(RECORDS TO PROCESS begins)
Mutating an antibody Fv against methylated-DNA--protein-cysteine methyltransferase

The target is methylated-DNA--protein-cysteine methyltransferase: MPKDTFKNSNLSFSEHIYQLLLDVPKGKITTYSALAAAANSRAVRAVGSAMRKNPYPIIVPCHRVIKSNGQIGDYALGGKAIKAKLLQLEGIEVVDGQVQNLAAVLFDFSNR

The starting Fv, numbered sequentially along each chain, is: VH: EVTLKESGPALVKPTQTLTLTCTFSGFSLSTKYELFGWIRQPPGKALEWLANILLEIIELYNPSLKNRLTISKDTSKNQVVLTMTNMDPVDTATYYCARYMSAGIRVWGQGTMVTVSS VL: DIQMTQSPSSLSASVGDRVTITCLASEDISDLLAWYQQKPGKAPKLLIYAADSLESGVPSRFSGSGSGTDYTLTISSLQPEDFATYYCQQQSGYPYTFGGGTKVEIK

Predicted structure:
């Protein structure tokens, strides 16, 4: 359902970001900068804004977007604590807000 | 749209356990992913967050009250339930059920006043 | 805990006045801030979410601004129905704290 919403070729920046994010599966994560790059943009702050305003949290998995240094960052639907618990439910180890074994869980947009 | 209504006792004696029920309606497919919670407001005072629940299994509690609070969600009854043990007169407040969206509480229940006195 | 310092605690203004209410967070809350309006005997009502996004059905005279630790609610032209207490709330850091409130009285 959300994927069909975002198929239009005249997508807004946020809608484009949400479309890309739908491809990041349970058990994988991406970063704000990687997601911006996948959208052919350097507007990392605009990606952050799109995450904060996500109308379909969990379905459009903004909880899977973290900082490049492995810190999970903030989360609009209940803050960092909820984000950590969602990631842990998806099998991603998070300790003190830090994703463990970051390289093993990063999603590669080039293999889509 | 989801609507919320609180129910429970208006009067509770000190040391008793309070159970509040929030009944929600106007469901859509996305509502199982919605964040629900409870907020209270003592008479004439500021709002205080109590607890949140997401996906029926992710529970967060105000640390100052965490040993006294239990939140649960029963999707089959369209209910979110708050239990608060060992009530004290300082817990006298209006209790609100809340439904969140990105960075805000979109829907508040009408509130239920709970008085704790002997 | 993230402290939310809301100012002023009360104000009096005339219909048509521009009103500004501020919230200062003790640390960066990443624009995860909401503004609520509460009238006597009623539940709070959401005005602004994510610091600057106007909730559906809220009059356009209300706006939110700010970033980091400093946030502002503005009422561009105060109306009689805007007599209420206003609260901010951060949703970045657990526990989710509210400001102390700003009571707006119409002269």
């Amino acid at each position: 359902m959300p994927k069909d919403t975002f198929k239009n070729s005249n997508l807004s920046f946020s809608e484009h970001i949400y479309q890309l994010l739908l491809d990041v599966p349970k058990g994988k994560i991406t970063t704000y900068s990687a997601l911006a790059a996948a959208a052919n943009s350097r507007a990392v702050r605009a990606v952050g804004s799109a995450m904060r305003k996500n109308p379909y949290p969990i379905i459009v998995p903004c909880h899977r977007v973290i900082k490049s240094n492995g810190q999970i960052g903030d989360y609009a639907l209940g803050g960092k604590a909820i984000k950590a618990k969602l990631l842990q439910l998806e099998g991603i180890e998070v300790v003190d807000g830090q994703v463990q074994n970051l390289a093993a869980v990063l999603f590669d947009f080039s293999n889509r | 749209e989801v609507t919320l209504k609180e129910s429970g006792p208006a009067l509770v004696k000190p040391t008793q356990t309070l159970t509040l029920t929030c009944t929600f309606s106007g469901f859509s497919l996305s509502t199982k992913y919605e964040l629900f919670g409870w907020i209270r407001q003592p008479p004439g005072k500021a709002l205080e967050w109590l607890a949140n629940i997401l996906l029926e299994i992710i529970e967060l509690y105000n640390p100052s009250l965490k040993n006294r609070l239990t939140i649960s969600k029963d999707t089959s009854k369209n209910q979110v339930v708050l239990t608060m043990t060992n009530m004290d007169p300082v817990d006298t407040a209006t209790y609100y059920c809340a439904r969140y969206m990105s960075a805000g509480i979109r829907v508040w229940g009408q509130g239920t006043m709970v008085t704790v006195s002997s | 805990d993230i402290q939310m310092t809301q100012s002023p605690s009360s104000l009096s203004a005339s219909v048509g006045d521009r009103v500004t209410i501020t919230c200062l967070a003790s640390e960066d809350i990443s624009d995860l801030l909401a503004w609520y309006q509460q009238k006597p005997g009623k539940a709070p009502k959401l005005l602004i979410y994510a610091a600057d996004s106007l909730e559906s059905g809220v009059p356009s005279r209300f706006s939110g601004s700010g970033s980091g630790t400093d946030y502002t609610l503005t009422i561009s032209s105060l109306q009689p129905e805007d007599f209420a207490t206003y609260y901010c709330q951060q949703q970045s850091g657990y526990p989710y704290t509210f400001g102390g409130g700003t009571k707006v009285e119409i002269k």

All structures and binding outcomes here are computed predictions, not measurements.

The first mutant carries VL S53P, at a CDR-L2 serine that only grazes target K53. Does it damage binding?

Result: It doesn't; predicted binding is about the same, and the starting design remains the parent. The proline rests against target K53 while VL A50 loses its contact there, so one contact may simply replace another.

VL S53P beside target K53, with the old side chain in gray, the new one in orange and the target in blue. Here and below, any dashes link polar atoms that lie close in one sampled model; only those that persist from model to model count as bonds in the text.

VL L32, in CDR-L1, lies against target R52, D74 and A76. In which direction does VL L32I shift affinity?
(RECORDS TO PROCESS ends)
— TASK PROMPT —
An exact restatement of the data above is required.

— WRITTEN RESPONSE —
Mutating an antibody Fv against methylated-DNA--protein-cysteine methyltransferase

The target is methylated-DNA--protein-cysteine methyltransferase: MPKDTFKNSNLSFSEHIYQLLLDVPKGKITTYSALAAAANSRAVRAVGSAMRKNPYPIIVPCHRVIKSNGQIGDYALGGKAIKAKLLQLEGIEVVDGQVQNLAAVLFDFSNR

The starting Fv, numbered sequentially along each chain, is: VH: EVTLKESGPALVKPTQTLTLTCTFSGFSLSTKYELFGWIRQPPGKALEWLANILLEIIELYNPSLKNRLTISKDTSKNQVVLTMTNMDPVDTATYYCARYMSAGIRVWGQGTMVTVSS VL: DIQMTQSPSSLSASVGDRVTITCLASEDISDLLAWYQQKPGKAPKLLIYAADSLESGVPSRFSGSGSGTDYTLTISSLQPEDFATYYCQQQSGYPYTFGGGTKVEIK

Predicted structure:
């Protein structure tokens, strides 16, 4: 359902970001900068804004977007604590807000 | 749209356990992913967050009250339930059920006043 | 805990006045801030979410601004129905704290 919403070729920046994010599966994560790059943009702050305003949290998995240094960052639907618990439910180890074994869980947009 | 209504006792004696029920309606497919919670407001005072629940299994509690609070969600009854043990007169407040969206509480229940006195 | 310092605690203004209410967070809350309006005997009502996004059905005279630790609610032209207490709330850091409130009285 959300994927069909975002198929239009005249997508807004946020809608484009949400479309890309739908491809990041349970058990994988991406970063704000990687997601911006996948959208052919350097507007990392605009990606952050799109995450904060996500109308379909969990379905459009903004909880899977973290900082490049492995810190999970903030989360609009209940803050960092909820984000950590969602990631842990998806099998991603998070300790003190830090994703463990970051390289093993990063999603590669080039293999889509 | 989801609507919320609180129910429970208006009067509770000190040391008793309070159970509040929030009944929600106007469901859509996305509502199982919605964040629900409870907020209270003592008479004439500021709002205080109590607890949140997401996906029926992710529970967060105000640390100052965490040993006294239990939140649960029963999707089959369209209910979110708050239990608060060992009530004290300082817990006298209006209790609100809340439904969140990105960075805000979109829907508040009408509130239920709970008085704790002997 | 993230402290939310809301100012002023009360104000009096005339219909048509521009009103500004501020919230200062003790640390960066990443624009995860909401503004609520509460009238006597009623539940709070959401005005602004994510610091600057106007909730559906809220009059356009209300706006939110700010970033980091400093946030502002503005009422561009105060109306009689805007007599209420206003609260901010951060949703970045657990526990989710509210400001102390700003009571707006119409002269």
């Amino acid at each position: 359902m959300p994927k069909d919403t975002f198929k239009n070729s005249n997508l807004s920046f946020s809608e484009h970001i949400y479309q890309l994010l739908l491809d990041v599966p349970k058990g994988k994560i991406t970063t704000y900068s990687a997601l911006a790059a996948a959208a052919n943009s350097r507007a990392v702050r605009a990606v952050g804004s799109a995450m904060r305003k996500n109308p379909y949290p969990i379905i459009v998995p903004c909880h899977r977007v973290i900082k490049s240094n492995g810190q999970i960052g903030d989360y609009a639907l209940g803050g960092k604590a909820i984000k950590a618990k969602l990631l842990q439910l998806e099998g991603i180890e998070v300790v003190d807000g830090q994703v463990q074994n970051l390289a093993a869980v990063l999603f590669d947009f080039s293999n889509r | 749209e989801v609507t919320l209504k609180e129910s429970g006792p208006a009067l509770v004696k000190p040391t008793q356990t309070l159970t509040l029920t929030c009944t929600f309606s106007g469901f859509s497919l996305s509502t199982k992913y919605e964040l629900f919670g409870w907020i209270r407001q003592p008479p004439g005072k500021a709002l205080e967050w109590l607890a949140n629940i997401l996906l029926e299994i992710i529970e967060l509690y105000n640390p100052s009250l965490k040993n006294r609070l239990t939140i649960s969600k029963d999707t089959s009854k369209n209910q979110v339930v708050l239990t608060m043990t060992n009530m004290d007169p300082v817990d006298t407040a209006t209790y609100y059920c809340a439904r969140y969206m990105s960075a805000g509480i979109r829907v508040w229940g009408q509130g239920t006043m709970v008085t704790v006195s002997s | 805990d993230i402290q939310m310092t809301q100012s002023p605690s009360s104000l009096s203004a005339s219909v048509g006045d521009r009103v500004t209410i501020t919230c200062l967070a003790s640390e960066d809350i990443s624009d995860l801030l909401a503004w609520y309006q509460q009238k006597p005997g009623k539940a709070p009502k959401l005005l602004i979410y994510a610091a600057d996004s106007l909730e559906s059905g809220v009059p356009s005279r209300f706006s939110g601004s700010g970033s980091g630790t400093d946030y502002t609610l503005t009422i561009s032209s105060l109306q009689p129905e805007d007599f209420a207490t206003y609260y901010c709330q951060q949703q970045s850091g657990y526990p989710y704290t509210f400001g102390g409130g700003t009571k707006v009285e119409i002269k």

All structures and binding outcomes here are computed predictions, not measurements.

The first mutant carries VL S53P, at a CDR-L2 serine that only grazes target K53. Does it damage binding?

Result: It doesn't; predicted binding is about the same, and the starting design remains the parent. The proline rests against target K53 while VL A50 loses its contact there, so one contact may simply replace another.

VL S53P beside target K53, with the old side chain in gray, the new one in orange and the target in blue. Here and below, any dashes link polar atoms that lie close in one sampled model; only those that persist from model to model count as bonds in the text.

VL L32, in CDR-L1, lies against target R52, D74 and A76. In which direction does VL L32I shift affinity?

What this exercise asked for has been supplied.